From tweens to baby boomers, students to senior managers, interns to executive vice presidents. They’re all here and they’re ready for the game. They’re ready to let their hair down and knock down the stigma that sports are a man’s world. These are Angels girls and they’ll humble you mightily if you question their loyalty.

(It is worth noting that an interesting phenomenon occurs around the women at the big A. For some unknown reason, female presence seems to be increased on nights when Jered Weaver is on the mound. No one is sure why this is, but MLB scientists are hard at work examining the trend and hopefully, one day soon, we will unlock the secret behind this mystery.)

The Family
Picking their way through the raucous crowds of the Budweiser patio, you can see the family trying to inch their way to their seats in right field. Unlike our previous fans, there is no archetype here. Just as you can’t pin down exactly what people comprise a family, you can’t create a “type” for this breed of fan. You have the couple celebrating their 2nd anniversary with their baby girl, asleep in her red hair ribbons. You have the dad taking his kid straight from coach-pitch baseball practice to catch the game. You have the grandfather telling his grandson about the days of Albie Pearson and explaining the strike ’em out throw ’em out. They’re all here and the one thing they have in common is that they can all out cheer you.

These people bleed Angel red (it’s a different red than regular blood, trust me on this). Being a fan is literally in their genes. You can hear it in their excited banter before the first pitch. You can hear it in their cheesy jokes (“Why does Dan wear a baseball cap? To keep his Har-en!”). You can hear it when they boo AJ Pierzynski, Mark Teixeira, and soon, Justin Verlander. These people are rabid and they want you to join the fray. They’re the generals of this cheering army and they want YOU! It doesn’t matter if you’re a bandwagoner or if you own a Chili Davis jersey. Find a family and get ready to smack high fives when Trumbo knocks one over the rock pile.

The Smartphoner
Some fans still love the old pencil and paper feel of a score card. This fan prefers the feel of aluminosilicate glass beneath his fingertips and the nation’s scores and stats displayed in the cool glow of an app. Everyone remembers the scene in The Matrix where Neo saw the code. That’s this guy. He knows it all. While you’re guessing whether the next pitch will be a strike or a ball, he’s already calculating how far beyond the wall Kendrick is going to place his next homer. While you’re looking at the scoreboard to see how fast Jordan Walden’s last pitch was, he’s already put in a trade for him in his fantasy league.

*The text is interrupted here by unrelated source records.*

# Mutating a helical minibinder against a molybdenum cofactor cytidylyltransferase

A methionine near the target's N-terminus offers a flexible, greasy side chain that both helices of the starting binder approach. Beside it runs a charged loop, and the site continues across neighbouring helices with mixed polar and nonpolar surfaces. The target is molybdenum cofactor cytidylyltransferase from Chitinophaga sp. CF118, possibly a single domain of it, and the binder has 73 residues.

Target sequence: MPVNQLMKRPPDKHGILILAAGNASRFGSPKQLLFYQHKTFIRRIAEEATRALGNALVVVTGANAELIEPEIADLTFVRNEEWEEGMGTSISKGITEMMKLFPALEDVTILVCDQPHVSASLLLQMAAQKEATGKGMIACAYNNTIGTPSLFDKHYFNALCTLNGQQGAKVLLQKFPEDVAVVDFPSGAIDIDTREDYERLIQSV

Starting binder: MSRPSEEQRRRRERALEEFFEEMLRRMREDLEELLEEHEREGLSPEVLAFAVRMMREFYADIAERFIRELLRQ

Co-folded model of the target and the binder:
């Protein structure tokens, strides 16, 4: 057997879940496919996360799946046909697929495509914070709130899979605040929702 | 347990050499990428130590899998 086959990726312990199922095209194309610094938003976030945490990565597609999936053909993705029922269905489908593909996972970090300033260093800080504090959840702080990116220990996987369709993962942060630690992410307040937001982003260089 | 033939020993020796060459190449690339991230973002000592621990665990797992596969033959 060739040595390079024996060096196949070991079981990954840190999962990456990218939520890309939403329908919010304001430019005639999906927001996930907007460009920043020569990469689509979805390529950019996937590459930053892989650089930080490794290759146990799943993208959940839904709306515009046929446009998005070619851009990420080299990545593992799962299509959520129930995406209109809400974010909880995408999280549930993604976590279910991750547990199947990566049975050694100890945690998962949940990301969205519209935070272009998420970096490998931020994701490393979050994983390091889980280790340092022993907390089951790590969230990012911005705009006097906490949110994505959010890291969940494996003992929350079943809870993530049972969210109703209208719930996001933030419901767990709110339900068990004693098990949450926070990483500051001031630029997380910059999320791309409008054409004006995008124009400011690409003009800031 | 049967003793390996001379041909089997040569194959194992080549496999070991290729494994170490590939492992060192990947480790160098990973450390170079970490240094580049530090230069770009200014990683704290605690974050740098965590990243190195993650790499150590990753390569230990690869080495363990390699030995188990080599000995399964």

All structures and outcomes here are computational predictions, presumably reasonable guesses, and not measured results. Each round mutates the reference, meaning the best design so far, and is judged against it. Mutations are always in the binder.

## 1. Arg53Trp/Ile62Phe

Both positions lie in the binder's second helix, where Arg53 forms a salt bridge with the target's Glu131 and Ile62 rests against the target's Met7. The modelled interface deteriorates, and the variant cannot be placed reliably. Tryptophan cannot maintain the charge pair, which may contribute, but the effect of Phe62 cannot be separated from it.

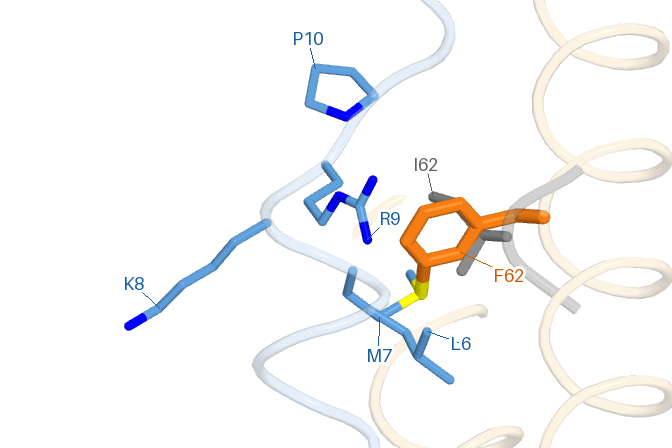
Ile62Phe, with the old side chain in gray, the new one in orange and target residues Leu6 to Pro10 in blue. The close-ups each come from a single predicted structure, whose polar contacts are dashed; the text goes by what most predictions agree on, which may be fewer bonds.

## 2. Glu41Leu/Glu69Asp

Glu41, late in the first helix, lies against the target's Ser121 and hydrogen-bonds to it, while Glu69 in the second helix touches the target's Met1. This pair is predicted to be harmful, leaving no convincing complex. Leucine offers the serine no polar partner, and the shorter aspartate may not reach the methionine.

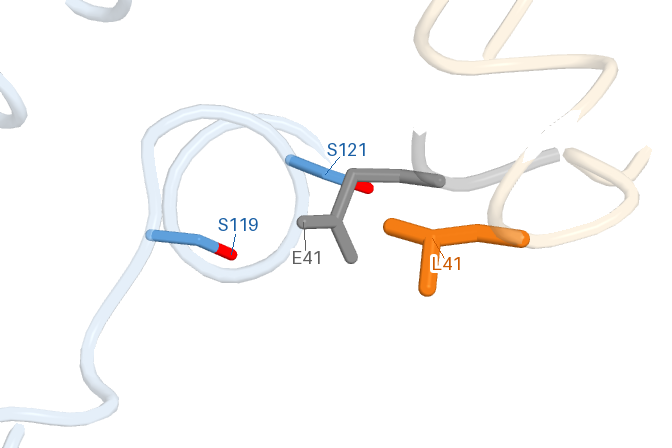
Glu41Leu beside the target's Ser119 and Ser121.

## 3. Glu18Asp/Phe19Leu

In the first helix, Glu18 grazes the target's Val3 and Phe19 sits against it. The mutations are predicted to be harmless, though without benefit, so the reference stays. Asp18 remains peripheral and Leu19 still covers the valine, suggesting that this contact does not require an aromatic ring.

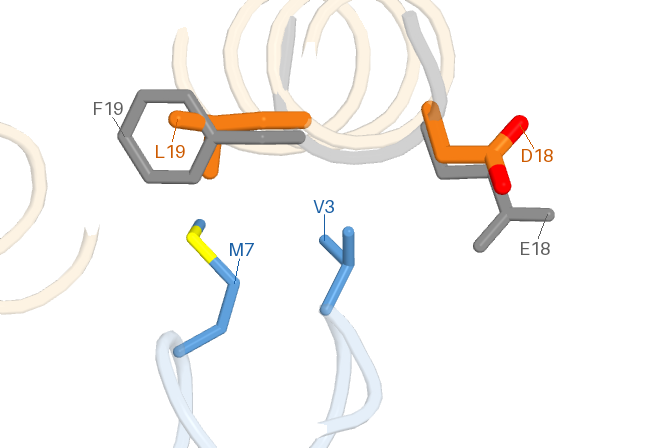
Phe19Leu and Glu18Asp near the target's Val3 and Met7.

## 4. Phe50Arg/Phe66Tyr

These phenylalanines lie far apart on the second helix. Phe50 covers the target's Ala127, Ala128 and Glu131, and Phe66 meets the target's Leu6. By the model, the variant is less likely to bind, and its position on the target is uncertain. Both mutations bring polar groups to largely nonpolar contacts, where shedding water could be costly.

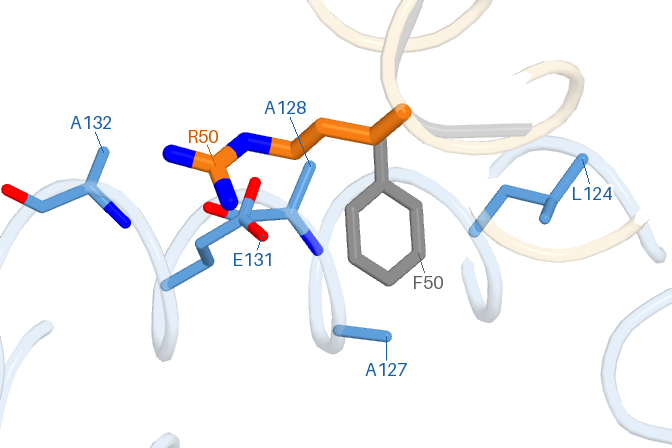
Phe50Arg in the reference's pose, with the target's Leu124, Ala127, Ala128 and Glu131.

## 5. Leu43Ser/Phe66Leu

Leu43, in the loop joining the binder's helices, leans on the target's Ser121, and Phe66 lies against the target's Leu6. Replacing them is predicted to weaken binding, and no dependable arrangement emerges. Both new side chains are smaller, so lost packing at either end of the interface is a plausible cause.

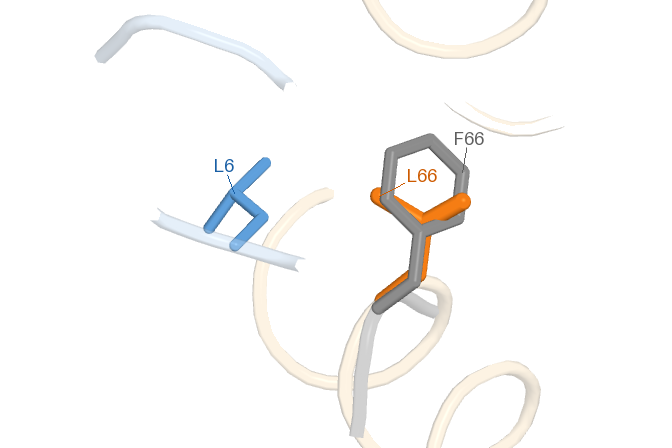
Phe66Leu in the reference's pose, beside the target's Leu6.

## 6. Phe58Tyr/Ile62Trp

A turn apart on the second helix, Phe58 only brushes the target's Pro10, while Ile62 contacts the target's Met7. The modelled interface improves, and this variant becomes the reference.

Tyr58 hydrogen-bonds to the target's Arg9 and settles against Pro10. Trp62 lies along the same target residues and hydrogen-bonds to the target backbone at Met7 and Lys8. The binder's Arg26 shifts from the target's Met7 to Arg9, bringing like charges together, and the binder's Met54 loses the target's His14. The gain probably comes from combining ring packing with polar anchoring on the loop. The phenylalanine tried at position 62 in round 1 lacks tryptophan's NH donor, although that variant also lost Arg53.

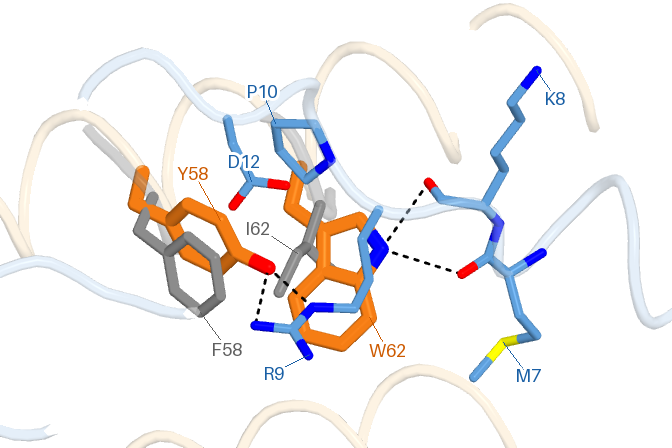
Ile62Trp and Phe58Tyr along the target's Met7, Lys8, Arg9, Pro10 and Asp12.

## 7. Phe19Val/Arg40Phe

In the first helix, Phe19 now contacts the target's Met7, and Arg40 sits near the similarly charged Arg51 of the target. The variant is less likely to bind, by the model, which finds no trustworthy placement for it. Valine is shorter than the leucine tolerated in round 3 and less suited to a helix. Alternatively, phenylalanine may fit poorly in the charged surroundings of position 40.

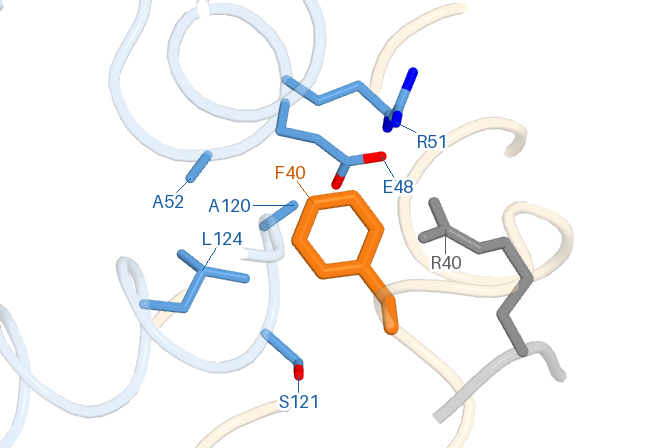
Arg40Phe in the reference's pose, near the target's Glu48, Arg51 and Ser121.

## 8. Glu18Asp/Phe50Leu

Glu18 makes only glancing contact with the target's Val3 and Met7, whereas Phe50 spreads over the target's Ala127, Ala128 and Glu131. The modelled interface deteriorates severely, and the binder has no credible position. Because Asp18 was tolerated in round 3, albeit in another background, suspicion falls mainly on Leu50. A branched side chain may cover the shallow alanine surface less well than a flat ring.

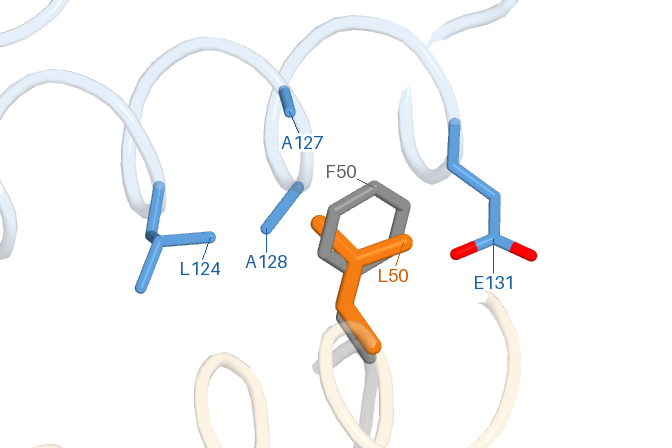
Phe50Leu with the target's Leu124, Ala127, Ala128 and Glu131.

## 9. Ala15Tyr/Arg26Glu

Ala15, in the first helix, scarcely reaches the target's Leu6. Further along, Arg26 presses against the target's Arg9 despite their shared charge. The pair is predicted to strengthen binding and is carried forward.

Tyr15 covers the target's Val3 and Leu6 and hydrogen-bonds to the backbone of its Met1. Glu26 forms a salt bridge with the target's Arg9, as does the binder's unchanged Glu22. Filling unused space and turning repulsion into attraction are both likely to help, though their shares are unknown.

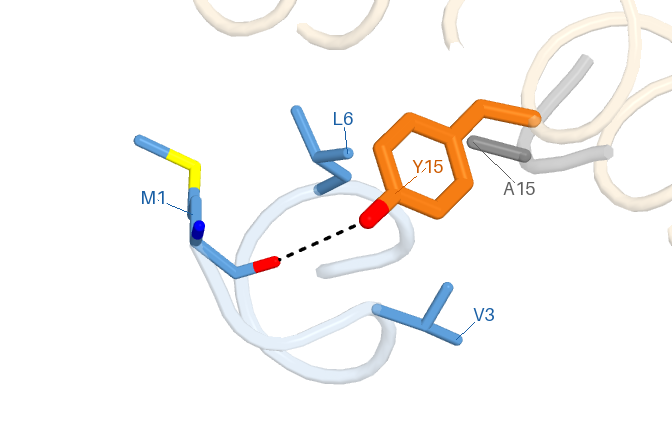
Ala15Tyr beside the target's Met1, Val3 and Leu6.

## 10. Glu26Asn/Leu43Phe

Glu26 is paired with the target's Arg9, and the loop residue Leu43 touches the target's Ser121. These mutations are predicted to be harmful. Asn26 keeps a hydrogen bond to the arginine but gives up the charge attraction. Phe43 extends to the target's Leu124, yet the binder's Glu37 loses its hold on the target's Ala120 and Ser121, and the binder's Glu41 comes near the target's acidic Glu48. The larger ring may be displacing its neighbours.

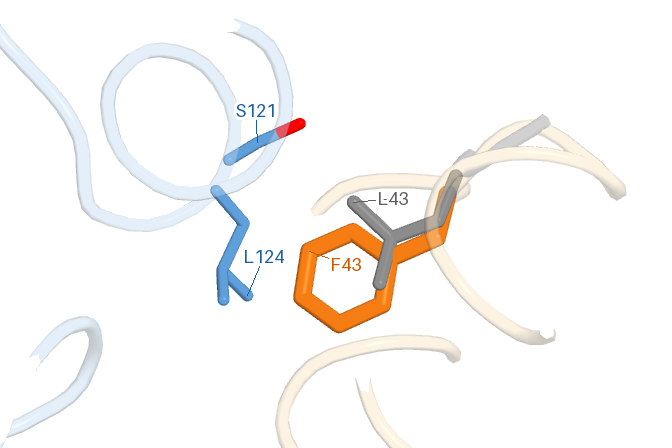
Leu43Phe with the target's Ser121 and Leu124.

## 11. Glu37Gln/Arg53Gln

Purists unfailingly knock this guy. “Hey buddy! You’re missing a hell of a game!” is not an uncommon call for the Smartphoner. It is entirely possible our friend is so engrossed in the digital world, he can’t enjoy the crack of the bat or the whizz of a hot grounder cutting through the grass. However, it’s worth exploring the possibility that our Android/Blackberry/iPhone wielding friend may have transcended in a sense. In his world, he may be more in tune with the world of baseball than some of us will ever be. He’s in a world we can’t see or feel and to him there’s no better place to be. …Or he’s playing Angry Birds.

In the end, it doesn’t matter how you label the fans. We all love the game and we love being part of the game. From the guys that show up in red jumpsuits and capes to the businessman that had no time to put on any team apparel but a ballcap, we’re all a part of this crazy world of fandom. If it stays this fun, we should all do our best to make it a little more crazy and never even think of hitting the brakes.

Until people start comparing us to Raider fans. Then we might want to consider reigning it in.